As a small business owner, I live by the adage that you must always be learning to grow and develop. To that end I read quite a bit (as I’m sure many of you do) and I wanted to share with you some of the books that had the most impact on how I have been and will be conducting business in 2014. Not all of the books were published in 2013, however, they were revisited or in one case, updated in 2013.

All have a great deal of valuable advise, strategies and tactics that the authors generously share that you can implement directly into your marketing and businesses immediately.

The list is by no means exhaustive, there were many great books to dive into this year and some are on my list for 2014 (next post). The seven +1 books are in no particular order and provide a brief description of why they made my ” Essential reads from 2013″ list. I’ve provided links for each book for your convenience (no affiliate relationship).

1. New Rules of Marketing & P.R. (4th addition) – David Meerman Scott.

The seminal book for all marketing, public relation and business leaders. As I understand it, this book is one of the main text used in most digital media training. The latest edition includes updates on the various platforms from previous editions and has included new platforms such as Pinterest. Full of interesting case studies and step-by-step processes that anyone can adapt to your current efforts.

1 +1 Bonus. Real-Time Marketing and P.R. – David Meerman Scott.

As a bonus edition, Scott’s Real-Time makes the case for how the days of planned full on campaigns are a thing of the past. A great example is the “United Breaks Guitars” case beyond just the complaint, lack of response and infamous YouTube video, but how Martin Guitars and a deal on a sturdy travel guitar case evolved from it in real time. It’s an eye opener that illustrates the need to not only be on social, but to be paying attention.

2. Start with Why – Simon Sinek.

You’ve likely seen the Ted Talk. The book gives you the opportunity to spend more time with the ideas and illustrations. As Sinek indicates, explaining “why” you do what you do and “why” it will matter to others, is clearly the hardest thing to articulate. The book provides excellent food for thought and guidance on your path. I’ve seen positive results with clients when they’ve changed the “feel” around their messages, not only in marketing, but even in calls for board members and others to share their journeys.

3. Born to Blog – Mark Schaefer and Stanford Smith.
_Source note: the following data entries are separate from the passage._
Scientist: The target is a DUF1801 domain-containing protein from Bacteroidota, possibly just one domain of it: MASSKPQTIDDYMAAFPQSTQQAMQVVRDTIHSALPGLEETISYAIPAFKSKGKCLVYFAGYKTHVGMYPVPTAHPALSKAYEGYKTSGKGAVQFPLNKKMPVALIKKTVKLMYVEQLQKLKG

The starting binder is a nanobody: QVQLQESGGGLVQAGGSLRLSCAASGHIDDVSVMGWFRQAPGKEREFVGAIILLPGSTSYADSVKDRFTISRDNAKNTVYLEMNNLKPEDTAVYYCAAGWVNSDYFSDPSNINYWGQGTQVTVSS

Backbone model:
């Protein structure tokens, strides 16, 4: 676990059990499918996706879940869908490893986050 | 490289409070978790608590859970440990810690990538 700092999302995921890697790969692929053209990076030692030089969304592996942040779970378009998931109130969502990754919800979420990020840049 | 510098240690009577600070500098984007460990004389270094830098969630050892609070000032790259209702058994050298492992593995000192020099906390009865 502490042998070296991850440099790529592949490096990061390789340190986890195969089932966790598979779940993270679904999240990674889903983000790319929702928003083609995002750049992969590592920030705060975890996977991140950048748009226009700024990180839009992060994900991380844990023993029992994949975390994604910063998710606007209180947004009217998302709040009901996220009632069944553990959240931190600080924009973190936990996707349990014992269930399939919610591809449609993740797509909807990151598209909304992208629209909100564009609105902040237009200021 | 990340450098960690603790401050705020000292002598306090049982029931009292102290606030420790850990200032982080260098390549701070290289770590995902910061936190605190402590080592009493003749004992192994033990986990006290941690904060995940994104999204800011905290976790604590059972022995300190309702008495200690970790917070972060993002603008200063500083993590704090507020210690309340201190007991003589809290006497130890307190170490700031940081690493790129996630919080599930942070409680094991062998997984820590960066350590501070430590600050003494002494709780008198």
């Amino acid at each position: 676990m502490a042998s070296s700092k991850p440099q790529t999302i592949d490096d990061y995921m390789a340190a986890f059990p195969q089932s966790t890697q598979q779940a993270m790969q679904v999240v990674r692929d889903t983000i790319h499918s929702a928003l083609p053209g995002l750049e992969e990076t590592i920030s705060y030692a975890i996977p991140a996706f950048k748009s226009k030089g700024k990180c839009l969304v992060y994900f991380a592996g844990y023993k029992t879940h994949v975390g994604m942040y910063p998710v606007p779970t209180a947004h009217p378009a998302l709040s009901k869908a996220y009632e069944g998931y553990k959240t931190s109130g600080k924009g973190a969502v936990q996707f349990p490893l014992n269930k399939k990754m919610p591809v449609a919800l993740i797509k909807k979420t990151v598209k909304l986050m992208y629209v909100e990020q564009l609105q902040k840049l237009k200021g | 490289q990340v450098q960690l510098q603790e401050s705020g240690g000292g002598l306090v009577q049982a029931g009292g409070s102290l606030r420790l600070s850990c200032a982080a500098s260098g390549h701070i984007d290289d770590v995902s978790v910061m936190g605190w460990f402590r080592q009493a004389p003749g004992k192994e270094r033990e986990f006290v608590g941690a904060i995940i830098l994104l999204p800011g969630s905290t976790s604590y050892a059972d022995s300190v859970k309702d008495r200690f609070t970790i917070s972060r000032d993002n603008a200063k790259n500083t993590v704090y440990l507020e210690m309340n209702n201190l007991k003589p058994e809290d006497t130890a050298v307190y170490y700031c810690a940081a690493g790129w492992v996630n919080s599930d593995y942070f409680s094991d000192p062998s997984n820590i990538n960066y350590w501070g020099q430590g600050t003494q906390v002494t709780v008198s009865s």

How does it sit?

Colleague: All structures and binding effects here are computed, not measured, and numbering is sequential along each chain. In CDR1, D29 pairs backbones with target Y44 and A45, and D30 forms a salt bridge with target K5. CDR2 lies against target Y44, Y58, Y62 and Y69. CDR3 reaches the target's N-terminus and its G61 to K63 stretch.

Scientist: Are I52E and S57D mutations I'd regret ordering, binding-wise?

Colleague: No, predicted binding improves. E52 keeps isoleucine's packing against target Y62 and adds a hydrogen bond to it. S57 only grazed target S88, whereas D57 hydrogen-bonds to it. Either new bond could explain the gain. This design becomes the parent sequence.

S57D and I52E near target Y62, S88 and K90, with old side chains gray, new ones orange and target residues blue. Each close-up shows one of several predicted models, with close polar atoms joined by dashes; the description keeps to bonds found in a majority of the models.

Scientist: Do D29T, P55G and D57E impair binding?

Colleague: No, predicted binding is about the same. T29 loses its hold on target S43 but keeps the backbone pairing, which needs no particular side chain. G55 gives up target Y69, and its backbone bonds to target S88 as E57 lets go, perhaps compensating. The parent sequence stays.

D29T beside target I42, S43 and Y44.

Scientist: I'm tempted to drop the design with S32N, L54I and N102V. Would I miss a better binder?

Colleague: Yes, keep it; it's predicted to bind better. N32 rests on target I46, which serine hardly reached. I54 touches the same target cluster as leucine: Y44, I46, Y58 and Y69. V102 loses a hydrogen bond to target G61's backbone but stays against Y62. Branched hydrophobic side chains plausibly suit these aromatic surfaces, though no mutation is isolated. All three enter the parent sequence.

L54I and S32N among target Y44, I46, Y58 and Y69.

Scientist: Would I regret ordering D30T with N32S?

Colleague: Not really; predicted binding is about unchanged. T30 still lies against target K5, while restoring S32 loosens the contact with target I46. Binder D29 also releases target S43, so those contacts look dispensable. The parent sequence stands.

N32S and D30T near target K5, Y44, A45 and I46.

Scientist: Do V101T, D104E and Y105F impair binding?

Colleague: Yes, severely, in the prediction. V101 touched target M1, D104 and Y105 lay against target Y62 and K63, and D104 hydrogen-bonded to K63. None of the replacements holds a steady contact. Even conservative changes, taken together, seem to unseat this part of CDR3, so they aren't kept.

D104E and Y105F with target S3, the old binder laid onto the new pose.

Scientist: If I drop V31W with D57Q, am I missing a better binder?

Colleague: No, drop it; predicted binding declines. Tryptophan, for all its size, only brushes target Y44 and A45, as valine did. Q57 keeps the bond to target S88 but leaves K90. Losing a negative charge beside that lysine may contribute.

As with many I know, I struggle with writing. This book is a great resource to help you overcome the barriers that may be holding you back from reaching your audience. Filled with practical and easy to use tips, it is an edition that you will revisit on a regular basis. As a fan and devotee of both Schaefer’s and Smith’s work, it was not surprising to find that the book makes blogging accessible to everyone.

4. The Go-Giver – Bob Burg and John David Mann.

Written as a parable, this book is easy to digest in a single sitting, but you’ll want to take your time with it. We’ve all experienced those moments when our backs are up against it and we’re not sure how to proceed. The ideas for ultimate success captured in a week’s journey are interesting and inspiring. In today’s world of instant access, remembering that old adages hold true “The more you give, the more you get”.

5. Contagious: Why Things Catch On – Jonah Berger.

Berger’s research and body of work on what makes things of interesting and why they get shared is a fascinating read. Filled with illustrative case studies and examples, Contagious provides the six (STEPPS) keys that will give you ideas that you can apply to your work and markets. In addition to the book, there are free resources available at Berger’s website to help you implement the ideas.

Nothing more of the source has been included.